It is one of those things that before you became a parent, you never imagined you would do: cook different dishes for dinner, to suit individual tastes.
What a waste of time, effort and money, you thought – children should eat whatever is put in front of them, or go without.
But then life happens, presenting forceful personalities with particular tastes, irregular work hours, food intolerances, nutritional concerns and the appeal of the parenting path of least resistance Before you know it, you are producing different meals, often at staggered times to suit their schedules too.
I know, I am that mother sometimes. So too is Chrissie Doherty, mother of two boys aged six and two, for whom meal times had become a battle ground.
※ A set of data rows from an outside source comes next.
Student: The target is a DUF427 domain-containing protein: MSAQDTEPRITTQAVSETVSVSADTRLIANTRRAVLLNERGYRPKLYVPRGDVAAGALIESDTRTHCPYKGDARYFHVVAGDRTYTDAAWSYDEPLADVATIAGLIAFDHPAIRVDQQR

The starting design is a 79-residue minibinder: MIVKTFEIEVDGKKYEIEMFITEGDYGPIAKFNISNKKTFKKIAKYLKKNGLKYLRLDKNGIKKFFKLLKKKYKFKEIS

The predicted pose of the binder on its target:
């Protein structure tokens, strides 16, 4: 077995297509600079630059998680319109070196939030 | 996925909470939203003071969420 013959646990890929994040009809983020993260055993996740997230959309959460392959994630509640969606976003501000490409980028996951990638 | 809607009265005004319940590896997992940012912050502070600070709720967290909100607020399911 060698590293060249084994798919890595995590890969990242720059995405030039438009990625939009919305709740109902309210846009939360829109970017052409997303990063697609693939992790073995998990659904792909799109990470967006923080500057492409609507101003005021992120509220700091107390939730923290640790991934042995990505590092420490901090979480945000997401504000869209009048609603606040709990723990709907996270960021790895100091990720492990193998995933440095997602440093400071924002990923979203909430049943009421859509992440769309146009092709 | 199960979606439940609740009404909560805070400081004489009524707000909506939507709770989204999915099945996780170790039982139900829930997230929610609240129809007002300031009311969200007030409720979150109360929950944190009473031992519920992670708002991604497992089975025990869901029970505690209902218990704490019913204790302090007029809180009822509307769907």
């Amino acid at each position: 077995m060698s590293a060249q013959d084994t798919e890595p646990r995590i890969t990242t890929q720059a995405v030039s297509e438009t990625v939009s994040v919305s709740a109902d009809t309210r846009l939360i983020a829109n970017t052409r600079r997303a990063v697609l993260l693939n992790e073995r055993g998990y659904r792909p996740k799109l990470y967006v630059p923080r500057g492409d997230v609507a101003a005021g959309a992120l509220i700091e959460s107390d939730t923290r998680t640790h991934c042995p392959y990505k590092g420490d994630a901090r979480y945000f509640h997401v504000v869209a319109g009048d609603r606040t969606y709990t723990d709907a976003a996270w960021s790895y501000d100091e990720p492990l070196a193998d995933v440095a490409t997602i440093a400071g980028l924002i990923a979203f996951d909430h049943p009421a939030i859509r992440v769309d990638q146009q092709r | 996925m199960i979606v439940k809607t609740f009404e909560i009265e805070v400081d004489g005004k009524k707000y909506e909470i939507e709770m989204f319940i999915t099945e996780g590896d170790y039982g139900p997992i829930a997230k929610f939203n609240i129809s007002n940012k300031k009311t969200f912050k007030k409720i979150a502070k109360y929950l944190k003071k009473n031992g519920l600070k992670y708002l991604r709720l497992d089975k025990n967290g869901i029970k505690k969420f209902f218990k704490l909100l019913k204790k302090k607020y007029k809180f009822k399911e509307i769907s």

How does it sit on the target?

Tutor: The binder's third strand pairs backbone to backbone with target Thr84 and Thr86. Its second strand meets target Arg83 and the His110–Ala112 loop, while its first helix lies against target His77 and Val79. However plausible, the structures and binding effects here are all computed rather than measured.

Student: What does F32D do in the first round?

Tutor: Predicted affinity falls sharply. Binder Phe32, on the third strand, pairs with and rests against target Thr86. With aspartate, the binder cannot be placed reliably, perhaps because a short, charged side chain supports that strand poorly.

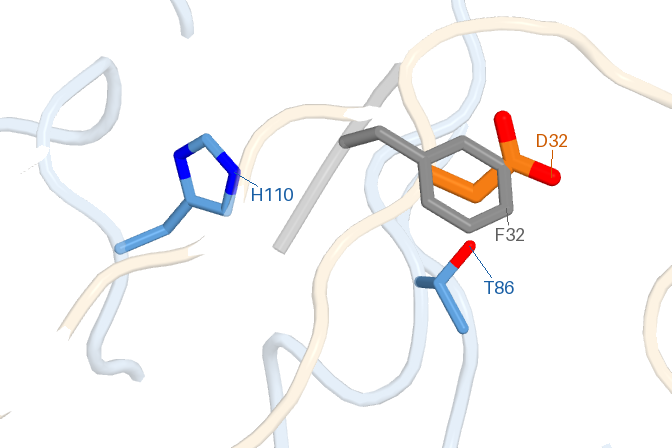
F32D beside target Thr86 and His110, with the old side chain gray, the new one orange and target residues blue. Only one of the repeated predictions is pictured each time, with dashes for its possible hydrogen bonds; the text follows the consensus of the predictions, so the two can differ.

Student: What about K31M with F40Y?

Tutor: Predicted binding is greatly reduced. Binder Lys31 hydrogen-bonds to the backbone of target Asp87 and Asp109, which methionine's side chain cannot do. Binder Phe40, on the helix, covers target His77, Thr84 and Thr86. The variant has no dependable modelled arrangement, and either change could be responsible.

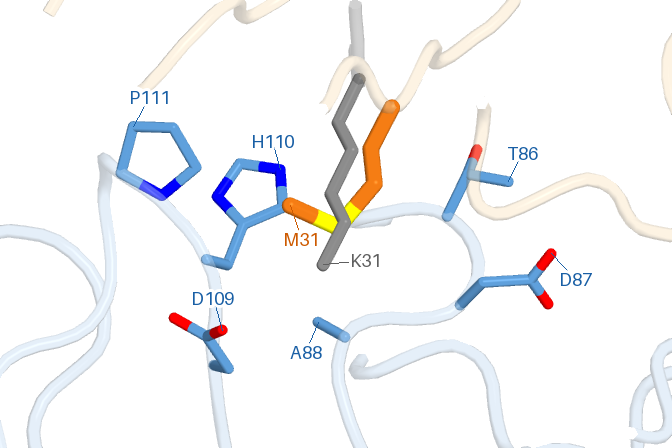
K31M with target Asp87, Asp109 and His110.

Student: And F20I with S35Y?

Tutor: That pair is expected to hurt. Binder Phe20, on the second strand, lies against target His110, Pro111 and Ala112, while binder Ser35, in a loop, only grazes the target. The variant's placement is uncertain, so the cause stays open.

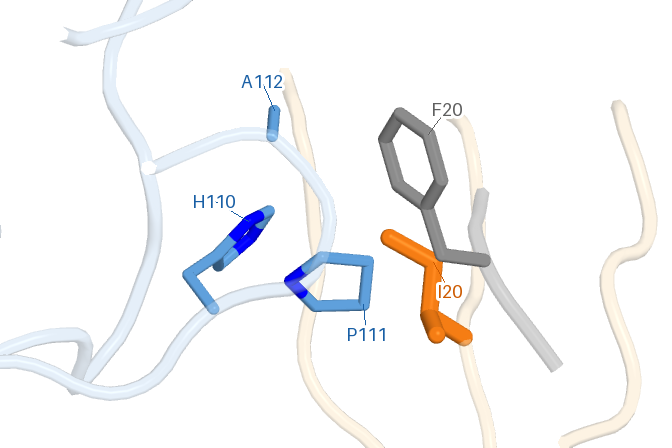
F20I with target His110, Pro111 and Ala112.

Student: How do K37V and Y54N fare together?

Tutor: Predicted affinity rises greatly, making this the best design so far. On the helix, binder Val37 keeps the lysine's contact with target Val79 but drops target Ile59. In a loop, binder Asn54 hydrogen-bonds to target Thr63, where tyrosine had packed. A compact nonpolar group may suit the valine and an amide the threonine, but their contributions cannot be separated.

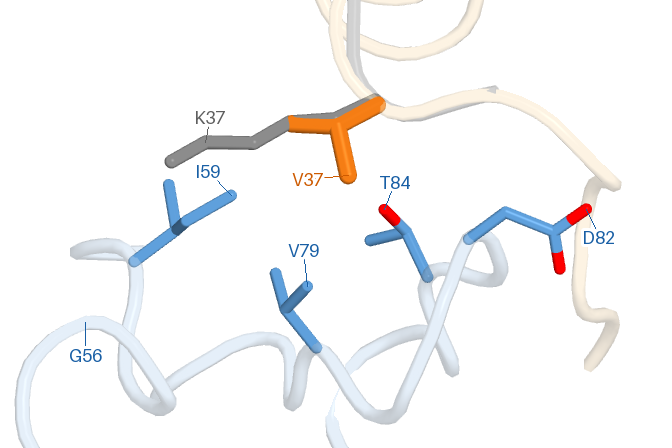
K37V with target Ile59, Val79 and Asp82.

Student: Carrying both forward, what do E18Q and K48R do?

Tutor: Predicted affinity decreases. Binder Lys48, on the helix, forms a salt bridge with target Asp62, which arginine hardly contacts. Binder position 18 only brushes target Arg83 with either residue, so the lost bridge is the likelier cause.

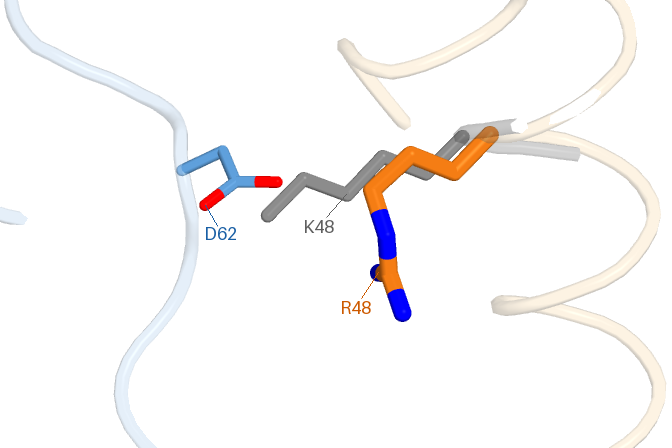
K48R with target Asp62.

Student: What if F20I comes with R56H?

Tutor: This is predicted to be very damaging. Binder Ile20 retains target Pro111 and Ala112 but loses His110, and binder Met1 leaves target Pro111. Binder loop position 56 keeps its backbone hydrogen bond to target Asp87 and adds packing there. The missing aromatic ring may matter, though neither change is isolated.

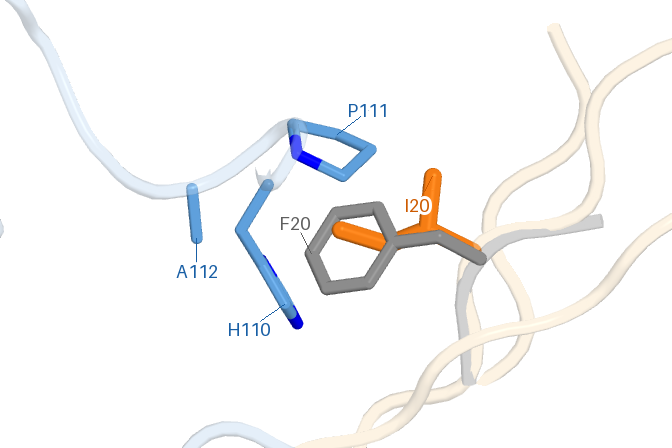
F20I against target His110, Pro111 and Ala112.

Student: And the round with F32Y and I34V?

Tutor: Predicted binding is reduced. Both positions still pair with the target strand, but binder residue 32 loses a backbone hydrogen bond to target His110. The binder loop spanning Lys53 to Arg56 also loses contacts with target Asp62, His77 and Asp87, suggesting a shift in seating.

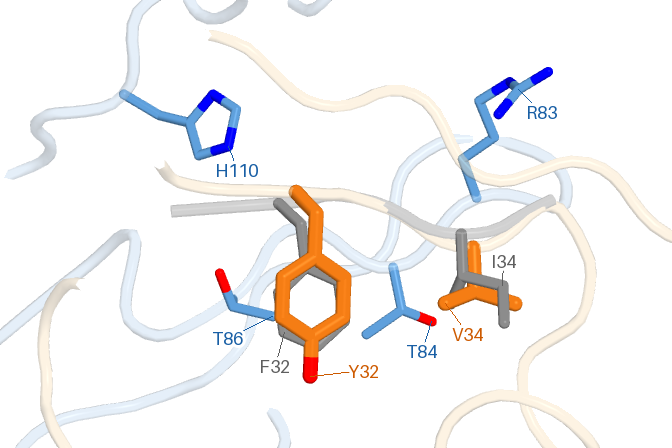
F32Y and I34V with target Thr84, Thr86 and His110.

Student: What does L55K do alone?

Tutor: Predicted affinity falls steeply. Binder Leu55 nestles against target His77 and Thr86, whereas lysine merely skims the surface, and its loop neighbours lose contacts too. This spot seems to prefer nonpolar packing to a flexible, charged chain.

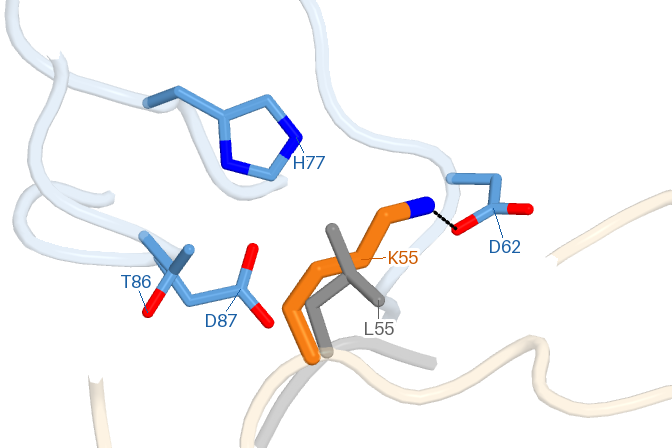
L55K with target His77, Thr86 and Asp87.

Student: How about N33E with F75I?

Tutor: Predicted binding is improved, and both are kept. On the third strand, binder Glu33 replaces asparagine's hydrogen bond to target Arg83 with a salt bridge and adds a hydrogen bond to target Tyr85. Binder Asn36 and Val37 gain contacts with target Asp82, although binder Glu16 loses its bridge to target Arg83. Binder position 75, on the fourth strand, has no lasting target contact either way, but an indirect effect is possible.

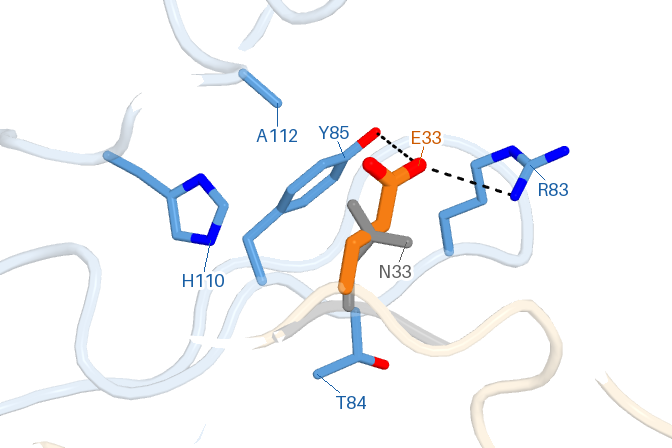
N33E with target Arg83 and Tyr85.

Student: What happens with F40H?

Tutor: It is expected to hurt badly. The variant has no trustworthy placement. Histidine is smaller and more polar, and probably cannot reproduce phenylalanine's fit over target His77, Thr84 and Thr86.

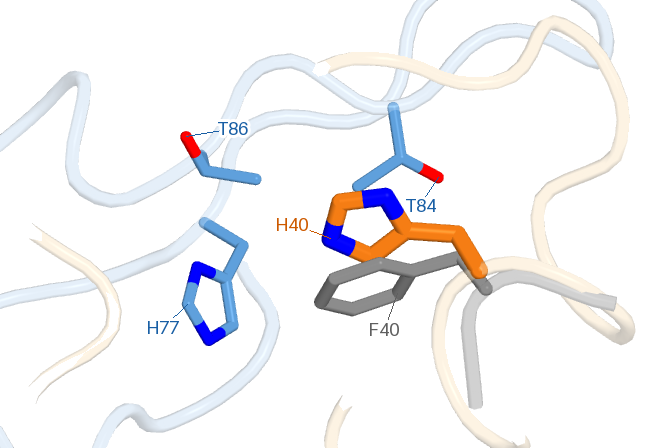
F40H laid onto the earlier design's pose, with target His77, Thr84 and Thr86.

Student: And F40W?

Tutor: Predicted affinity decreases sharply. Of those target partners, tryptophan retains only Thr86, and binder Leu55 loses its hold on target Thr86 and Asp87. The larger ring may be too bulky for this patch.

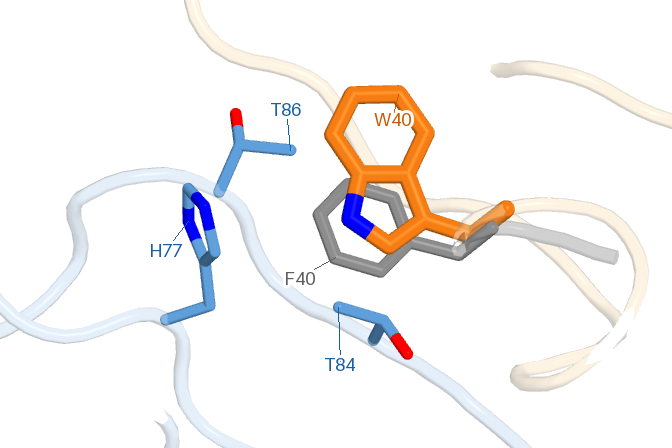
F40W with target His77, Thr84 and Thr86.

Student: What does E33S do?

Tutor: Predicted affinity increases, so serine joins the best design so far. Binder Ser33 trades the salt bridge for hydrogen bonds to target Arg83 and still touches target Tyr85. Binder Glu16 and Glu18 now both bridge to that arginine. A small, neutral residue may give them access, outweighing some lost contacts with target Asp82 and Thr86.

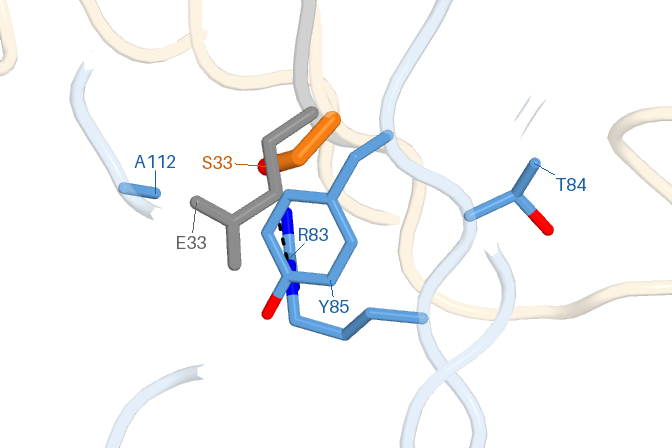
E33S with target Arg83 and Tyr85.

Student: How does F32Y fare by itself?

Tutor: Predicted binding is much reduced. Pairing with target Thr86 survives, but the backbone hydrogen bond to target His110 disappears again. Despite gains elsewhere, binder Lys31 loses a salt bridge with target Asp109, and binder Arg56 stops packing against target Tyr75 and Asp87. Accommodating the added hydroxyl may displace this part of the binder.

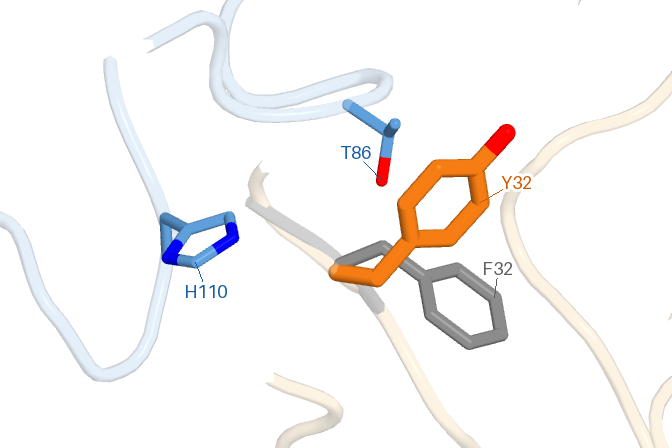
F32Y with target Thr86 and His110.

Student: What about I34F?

“My fussy/headstrong six year old was refusing to eat the family meal and my two year old was starting to follow suit,” she says. “I decided my ‘one meal suits all’ method wasn’t working.”
When she asked other mothers what they did, she was very surprised that most seemed to be cooking a variety of meals.
“That was a huge relief to me,” she admits. “It felt like I had been given permission to ‘bend the rules’.”
Now she will offer, for instance, mashed potato or rice, flavoured chicken or plain.
"The negative emotion previously attached to meal times is now replaced by positive enjoyment of coming together at the end of the day. Our meal gives us nourishment and our time together gives us great pleasure."
Bending the rules
She knows parenting experts would preach "be in control, be consistent, don't give in to whims", but what happened to trusting our instincts, she asks, "even if it means bending the rules and letting my boys eat what they like."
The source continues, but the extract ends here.